Time complexity: The adjacency table is O (| v| + | e|). Among them | v| is the number of nodes, | e| is the number of edges in the graph.
--The above content mainly from the degree Niang
Applicable conditions:
For all sides of the same length, such as the map model, the first time BFS encountered the target point, it must be from the root node to the shortest path to the target node (because each time a bit is outward expansion of a step, you first encountered, then you must be the shortest). BFS first found must be the shortest . However, if it is a weighted edge, then there will be a problem, BFS is returned by the minimum number of edges of the solution, but because of the weighted, the solution to the root node is not necessarily the shortest distance. For example, 1000+1000 is only two paragraphs, 1+1+1+1 has 4 segments, but the BFS returned by the least number of edges of the solution, where the total length of 2000, obviously not the shortest path. At this point we should use the Dijkstra shortest path algorithm to solve the shortest route of weighted paths.
Application:
1. Find the shortest path of any two points in the non-weighted graph (or all sides with the same weights) .
2. Look for all nodes in one of the connected branches. (diffuse)
3, BFs staining method to determine whether it is a two-minute chart.
Some thoughts:
1. Why use a queue to save a point instead of a stack?
Let us cite an example where we currently have a starting node in our queue. After the first round of expansion, there are four points on the top, right, bottom, and left of the starting point in the queue, and now we need to take these four points for a round of expansion. That is, the node in the next queue should be the "top" of the four direction, "right" of the four direction, "down" of the four direction, "left" of the point of four directions (the book is of course not added). If we use a stack, on the ' up ' point, we blow it off, and then the stack's nature throws its four-direction point to the head of the queue. It is supposed that after we take the "up" point extension, we should take the remaining right, bottom, and left points to continue to complete the expansion of this queue, but stack put the "top" node four extension points to the right, down, left three nodes in front of the (according to our BFS every time to take the first point of the team) so the next one is the "up" node of the four extension points, which is not right. Instead, the queue throws the extension point to the back each time, and there is no effect on the next pick-up of the team's first point of expansion.
2, BFS (our default general BFS with book) do not have to worry about the queue has been a bit, empty, because all the points slowly expand will run to the outside of the map, in the boundary conditions there will be brushed off.
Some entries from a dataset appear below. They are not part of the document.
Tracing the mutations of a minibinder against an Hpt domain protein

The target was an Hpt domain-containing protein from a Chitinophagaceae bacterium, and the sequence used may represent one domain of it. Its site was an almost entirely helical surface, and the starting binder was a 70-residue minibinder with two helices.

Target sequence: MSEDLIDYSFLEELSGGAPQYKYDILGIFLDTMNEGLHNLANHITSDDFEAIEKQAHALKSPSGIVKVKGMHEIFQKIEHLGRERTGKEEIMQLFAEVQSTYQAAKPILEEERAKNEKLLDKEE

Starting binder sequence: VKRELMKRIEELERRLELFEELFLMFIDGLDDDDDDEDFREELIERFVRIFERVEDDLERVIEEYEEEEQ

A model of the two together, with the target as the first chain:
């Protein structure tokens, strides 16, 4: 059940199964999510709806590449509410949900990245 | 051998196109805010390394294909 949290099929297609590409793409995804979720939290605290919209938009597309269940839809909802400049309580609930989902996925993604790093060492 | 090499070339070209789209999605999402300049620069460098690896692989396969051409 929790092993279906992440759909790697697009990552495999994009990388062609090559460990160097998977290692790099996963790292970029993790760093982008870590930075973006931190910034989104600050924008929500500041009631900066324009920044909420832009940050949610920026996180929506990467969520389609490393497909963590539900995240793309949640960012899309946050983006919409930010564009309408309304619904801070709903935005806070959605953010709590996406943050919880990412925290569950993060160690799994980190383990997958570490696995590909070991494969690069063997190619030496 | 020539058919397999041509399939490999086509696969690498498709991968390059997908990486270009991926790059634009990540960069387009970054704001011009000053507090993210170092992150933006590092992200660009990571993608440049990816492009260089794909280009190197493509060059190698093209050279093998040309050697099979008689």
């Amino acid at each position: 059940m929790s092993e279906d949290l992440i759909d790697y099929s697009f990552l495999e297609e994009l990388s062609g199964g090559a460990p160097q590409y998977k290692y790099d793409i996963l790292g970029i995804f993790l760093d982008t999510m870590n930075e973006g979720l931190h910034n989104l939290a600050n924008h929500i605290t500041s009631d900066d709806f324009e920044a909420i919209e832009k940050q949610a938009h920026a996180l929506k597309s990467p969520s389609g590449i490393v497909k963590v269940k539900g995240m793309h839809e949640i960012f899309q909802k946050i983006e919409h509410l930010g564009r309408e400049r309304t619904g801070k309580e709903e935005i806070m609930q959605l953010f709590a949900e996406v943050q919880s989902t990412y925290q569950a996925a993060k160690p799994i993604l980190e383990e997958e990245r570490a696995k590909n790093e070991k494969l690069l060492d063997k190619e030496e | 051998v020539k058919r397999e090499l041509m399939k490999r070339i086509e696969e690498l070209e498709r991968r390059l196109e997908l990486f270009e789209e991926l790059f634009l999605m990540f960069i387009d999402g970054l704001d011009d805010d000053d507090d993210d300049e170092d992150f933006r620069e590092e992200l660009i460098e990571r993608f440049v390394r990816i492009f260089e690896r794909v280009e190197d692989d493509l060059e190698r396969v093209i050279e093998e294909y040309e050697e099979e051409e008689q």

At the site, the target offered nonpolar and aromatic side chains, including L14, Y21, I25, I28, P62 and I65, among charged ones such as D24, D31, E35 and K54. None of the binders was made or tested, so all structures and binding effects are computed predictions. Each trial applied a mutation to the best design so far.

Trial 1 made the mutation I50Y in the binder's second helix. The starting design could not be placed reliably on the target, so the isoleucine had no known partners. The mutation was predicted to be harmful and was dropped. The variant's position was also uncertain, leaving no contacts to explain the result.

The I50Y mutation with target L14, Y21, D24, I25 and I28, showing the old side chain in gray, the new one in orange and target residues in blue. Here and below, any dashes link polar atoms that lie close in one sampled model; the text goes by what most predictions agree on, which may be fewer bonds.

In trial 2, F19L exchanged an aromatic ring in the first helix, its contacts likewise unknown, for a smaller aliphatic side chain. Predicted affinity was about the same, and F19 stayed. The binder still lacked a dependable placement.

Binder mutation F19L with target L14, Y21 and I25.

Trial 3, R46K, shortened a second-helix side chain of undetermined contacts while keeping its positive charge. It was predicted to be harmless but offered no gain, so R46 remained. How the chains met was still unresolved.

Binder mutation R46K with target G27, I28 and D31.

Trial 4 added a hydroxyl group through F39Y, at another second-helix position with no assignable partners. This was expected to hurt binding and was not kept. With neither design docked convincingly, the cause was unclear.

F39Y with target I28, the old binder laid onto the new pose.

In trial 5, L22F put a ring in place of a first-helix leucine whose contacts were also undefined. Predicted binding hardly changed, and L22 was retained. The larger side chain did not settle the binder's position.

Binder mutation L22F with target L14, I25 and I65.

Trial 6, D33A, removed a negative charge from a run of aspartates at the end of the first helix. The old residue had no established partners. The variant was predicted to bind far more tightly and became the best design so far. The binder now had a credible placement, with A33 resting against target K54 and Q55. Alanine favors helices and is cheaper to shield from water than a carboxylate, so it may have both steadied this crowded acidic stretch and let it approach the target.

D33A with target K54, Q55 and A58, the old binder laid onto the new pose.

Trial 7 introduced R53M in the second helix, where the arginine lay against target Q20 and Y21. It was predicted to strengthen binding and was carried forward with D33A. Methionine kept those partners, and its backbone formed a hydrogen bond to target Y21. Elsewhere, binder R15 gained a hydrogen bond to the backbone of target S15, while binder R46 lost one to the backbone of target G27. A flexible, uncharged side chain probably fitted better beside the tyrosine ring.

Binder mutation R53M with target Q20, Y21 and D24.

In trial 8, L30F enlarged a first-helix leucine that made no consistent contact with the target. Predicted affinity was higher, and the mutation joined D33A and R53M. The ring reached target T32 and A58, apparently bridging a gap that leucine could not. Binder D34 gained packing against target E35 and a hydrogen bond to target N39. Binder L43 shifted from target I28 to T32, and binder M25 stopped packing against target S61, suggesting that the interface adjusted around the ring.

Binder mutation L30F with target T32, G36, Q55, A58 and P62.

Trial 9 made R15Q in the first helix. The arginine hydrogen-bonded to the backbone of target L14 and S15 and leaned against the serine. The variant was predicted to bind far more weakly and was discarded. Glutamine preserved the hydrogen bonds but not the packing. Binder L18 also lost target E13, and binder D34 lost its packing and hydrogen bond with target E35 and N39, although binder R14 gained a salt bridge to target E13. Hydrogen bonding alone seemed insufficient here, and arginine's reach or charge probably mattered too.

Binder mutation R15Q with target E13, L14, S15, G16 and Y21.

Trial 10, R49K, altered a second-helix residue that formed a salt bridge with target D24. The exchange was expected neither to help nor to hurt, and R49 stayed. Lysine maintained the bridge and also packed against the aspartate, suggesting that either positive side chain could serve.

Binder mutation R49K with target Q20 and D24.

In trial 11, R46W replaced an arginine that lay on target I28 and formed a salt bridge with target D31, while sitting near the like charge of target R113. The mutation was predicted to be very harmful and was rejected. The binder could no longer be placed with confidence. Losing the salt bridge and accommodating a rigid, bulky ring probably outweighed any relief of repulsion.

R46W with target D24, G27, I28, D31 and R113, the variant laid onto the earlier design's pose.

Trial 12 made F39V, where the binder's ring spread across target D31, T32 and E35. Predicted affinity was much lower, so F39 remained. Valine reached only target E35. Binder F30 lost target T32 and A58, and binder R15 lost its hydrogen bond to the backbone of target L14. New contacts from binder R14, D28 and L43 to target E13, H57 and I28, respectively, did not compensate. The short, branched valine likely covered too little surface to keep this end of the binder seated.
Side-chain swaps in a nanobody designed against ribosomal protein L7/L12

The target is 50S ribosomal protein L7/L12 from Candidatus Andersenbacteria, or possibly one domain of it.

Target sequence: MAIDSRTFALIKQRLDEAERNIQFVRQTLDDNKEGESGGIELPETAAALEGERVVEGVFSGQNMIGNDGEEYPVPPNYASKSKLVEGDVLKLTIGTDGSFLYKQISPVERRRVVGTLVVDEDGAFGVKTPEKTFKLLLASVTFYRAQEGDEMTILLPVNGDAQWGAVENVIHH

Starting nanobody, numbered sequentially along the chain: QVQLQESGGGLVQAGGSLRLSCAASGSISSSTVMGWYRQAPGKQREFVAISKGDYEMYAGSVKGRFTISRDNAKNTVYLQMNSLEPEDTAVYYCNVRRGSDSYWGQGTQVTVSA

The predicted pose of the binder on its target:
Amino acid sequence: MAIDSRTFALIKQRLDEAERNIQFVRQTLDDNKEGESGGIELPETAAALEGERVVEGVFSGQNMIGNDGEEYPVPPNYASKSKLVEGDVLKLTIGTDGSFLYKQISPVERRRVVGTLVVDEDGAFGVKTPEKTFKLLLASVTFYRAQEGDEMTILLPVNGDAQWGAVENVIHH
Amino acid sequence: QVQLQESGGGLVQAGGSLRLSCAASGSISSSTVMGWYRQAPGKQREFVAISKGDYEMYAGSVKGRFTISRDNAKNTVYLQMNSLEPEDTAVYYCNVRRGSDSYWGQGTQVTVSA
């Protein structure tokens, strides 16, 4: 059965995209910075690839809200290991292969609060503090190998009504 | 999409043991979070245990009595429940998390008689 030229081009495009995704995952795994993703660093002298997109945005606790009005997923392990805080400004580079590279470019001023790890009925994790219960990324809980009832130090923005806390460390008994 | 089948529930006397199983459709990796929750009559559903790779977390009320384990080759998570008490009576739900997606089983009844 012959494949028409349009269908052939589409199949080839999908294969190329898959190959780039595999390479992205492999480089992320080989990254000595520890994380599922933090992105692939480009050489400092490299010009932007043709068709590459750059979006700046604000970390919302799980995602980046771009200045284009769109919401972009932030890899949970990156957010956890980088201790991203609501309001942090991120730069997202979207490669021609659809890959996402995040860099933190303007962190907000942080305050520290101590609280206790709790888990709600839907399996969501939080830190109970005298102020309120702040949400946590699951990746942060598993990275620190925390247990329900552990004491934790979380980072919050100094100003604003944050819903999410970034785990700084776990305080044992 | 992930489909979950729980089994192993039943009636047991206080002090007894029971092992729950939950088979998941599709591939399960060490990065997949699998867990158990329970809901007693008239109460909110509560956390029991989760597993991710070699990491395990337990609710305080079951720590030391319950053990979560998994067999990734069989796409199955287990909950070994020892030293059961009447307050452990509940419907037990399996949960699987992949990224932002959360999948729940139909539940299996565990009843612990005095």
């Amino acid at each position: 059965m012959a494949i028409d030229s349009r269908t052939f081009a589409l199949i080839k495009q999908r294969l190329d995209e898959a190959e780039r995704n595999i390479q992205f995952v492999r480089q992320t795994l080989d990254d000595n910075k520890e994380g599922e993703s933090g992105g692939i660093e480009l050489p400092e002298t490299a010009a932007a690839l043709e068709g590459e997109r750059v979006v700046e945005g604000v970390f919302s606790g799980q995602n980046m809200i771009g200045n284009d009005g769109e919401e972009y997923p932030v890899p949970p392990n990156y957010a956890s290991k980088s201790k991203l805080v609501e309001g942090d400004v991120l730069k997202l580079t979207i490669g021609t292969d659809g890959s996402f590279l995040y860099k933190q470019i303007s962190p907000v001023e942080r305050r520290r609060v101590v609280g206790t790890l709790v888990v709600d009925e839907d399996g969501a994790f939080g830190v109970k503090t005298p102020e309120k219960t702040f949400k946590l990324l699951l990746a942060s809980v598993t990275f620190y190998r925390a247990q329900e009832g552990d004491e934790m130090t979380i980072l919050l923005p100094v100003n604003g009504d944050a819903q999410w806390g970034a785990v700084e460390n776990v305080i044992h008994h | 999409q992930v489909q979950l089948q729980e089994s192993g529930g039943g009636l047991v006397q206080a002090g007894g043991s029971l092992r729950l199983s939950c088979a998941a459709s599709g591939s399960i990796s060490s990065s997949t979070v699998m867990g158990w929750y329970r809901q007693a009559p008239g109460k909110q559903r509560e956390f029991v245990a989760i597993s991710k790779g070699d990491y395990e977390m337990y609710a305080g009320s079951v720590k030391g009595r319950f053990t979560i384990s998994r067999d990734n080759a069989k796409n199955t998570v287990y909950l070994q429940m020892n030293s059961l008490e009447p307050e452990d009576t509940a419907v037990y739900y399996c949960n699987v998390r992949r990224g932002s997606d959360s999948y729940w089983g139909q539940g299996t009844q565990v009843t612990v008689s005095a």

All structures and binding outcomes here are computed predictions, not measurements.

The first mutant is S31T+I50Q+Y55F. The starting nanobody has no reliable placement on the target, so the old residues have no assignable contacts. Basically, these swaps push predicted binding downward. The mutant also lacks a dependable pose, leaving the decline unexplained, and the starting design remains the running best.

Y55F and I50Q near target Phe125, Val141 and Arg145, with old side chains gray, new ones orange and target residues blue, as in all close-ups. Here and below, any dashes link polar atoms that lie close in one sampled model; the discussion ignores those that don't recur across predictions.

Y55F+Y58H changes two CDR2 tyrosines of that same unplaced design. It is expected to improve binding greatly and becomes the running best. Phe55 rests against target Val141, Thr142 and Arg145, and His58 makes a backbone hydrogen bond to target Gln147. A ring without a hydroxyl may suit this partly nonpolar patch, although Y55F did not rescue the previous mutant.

So in addition to the kind of non-book need to consider the point in the queue to repeat the cycle of death, other times there is no need to worry about this issue.
3, BFS can record the path it.
Of course, we can make a note of the parent node of each point we go to, and then go back to it.
Memory:
1, as long as a see to find the shortest path: BFS or the shortest way. reserves the right to use the BFS, the shortest circuit.
2, if the second time to go back to the point where there is a state parameter changes, then can not book.